Su propuesta excluye controles aduaneros en la línea fronteriza, aseguró Johnson. La víspera ya había adelantado que estos podrían realizarse, por ejemplo, en las instalaciones de la empresa importadora o exportadora.

Johnson debía hablar por teléfono durante la tarde con el presidente de la Comisión Europea, Jean-Claude Juncker, para discutir su propuesta.

“No creemos que realizar controles aduaneros en la isla de Irlanda sean la base de un acuerdo entre la UE y el Reino Unido”, consideró el canciller irlandés Simon Coveney en declaraciones al canal público RTE. Pero pidió ver “los detalles” antes de hacer “un juicio más completo”.
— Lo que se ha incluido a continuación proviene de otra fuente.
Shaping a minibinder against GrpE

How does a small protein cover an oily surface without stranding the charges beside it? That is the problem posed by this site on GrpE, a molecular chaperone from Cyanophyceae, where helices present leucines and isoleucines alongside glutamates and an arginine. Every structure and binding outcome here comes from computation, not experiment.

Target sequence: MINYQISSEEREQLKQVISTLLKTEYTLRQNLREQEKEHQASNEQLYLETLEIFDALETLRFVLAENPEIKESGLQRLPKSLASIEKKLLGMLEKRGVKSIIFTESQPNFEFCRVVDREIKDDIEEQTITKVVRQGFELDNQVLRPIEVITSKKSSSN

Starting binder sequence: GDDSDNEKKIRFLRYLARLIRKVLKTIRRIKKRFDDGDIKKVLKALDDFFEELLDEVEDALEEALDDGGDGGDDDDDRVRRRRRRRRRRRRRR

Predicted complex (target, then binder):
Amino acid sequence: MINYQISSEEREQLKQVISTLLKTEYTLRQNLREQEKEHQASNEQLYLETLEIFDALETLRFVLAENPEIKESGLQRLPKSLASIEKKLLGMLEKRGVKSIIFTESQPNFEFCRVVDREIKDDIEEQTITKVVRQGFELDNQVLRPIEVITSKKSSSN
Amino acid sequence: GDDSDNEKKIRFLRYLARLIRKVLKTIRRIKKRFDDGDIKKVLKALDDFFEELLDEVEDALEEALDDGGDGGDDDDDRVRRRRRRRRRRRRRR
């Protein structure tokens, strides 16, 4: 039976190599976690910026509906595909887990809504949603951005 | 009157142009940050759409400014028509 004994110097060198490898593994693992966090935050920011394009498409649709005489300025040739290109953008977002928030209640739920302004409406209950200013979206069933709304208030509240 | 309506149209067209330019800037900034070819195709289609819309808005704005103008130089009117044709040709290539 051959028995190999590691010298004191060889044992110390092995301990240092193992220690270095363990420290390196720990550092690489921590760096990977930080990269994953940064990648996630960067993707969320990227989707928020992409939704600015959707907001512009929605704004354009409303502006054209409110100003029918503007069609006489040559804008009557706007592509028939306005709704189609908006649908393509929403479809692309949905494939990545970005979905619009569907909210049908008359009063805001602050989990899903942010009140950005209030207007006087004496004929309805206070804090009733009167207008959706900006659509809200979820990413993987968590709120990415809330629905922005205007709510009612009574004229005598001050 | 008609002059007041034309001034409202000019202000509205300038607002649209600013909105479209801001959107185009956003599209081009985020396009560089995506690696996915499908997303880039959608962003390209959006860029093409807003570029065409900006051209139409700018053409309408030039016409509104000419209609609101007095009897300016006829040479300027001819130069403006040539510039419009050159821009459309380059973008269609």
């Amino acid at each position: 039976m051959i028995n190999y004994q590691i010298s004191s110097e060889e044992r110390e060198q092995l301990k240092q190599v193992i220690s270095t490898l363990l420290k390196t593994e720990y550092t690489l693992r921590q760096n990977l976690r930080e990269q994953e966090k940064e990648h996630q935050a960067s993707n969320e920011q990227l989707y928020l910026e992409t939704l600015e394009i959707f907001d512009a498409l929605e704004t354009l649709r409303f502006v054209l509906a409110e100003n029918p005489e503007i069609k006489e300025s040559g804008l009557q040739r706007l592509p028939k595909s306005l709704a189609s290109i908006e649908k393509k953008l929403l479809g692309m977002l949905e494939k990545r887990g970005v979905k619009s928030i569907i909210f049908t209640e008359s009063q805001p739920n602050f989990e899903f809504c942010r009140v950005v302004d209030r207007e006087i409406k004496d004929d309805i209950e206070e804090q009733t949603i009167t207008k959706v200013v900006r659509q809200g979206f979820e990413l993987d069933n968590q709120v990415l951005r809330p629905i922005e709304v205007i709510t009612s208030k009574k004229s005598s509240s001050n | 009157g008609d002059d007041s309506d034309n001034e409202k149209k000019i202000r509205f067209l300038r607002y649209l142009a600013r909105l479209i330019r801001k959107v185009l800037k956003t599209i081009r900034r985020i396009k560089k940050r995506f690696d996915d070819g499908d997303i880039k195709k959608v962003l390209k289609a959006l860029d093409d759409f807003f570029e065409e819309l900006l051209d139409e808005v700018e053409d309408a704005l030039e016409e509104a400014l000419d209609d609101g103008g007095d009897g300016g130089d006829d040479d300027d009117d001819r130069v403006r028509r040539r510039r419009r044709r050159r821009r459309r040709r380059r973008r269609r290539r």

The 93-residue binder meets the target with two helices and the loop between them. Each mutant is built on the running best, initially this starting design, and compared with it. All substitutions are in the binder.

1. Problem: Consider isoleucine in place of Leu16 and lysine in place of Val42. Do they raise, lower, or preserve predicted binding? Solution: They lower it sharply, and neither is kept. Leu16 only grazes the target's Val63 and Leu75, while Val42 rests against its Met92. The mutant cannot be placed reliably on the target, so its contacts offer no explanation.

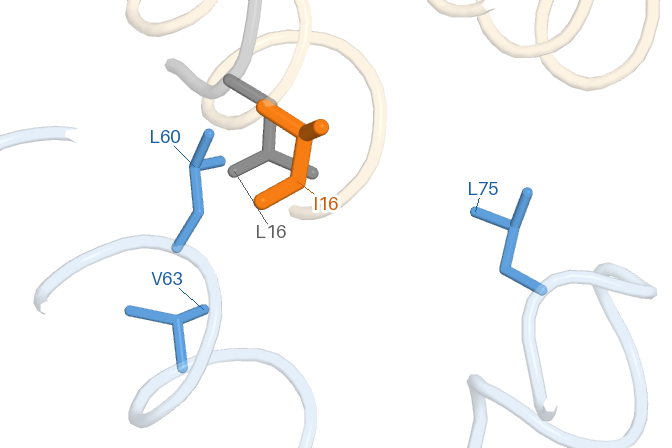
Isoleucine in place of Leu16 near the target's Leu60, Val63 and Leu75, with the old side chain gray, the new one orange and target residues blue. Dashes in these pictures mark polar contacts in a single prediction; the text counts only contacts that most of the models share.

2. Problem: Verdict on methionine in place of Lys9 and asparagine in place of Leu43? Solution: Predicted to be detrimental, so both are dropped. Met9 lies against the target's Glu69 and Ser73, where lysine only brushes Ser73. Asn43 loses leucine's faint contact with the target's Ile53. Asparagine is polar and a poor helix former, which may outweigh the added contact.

La perspectiva de reinstaurar una frontera en la isla de Irlanda en caso de Brexit sin acuerdo preocupa particularmente al gobierno de Dublín, que lo ve como una amenaza a la frágil paz establecida hace dos décadas entre los republicanos católicos –partidarios de la reunificación de la isla– y los unionistas protestantes, leales a la corona británica.

“Testículo de canguro” –

Determinado a unir a su partido, dividido durante décadas sobre la relación con la UE, Johnson desplegó todo su carisma para seducir a los delegados, tomándose a broma su difícil relación con un parlamento que desde su llegada al poder en julio no cesa de frustrar todas sus iniciativas, en un creciente ambiente de enfrentamiento y caos.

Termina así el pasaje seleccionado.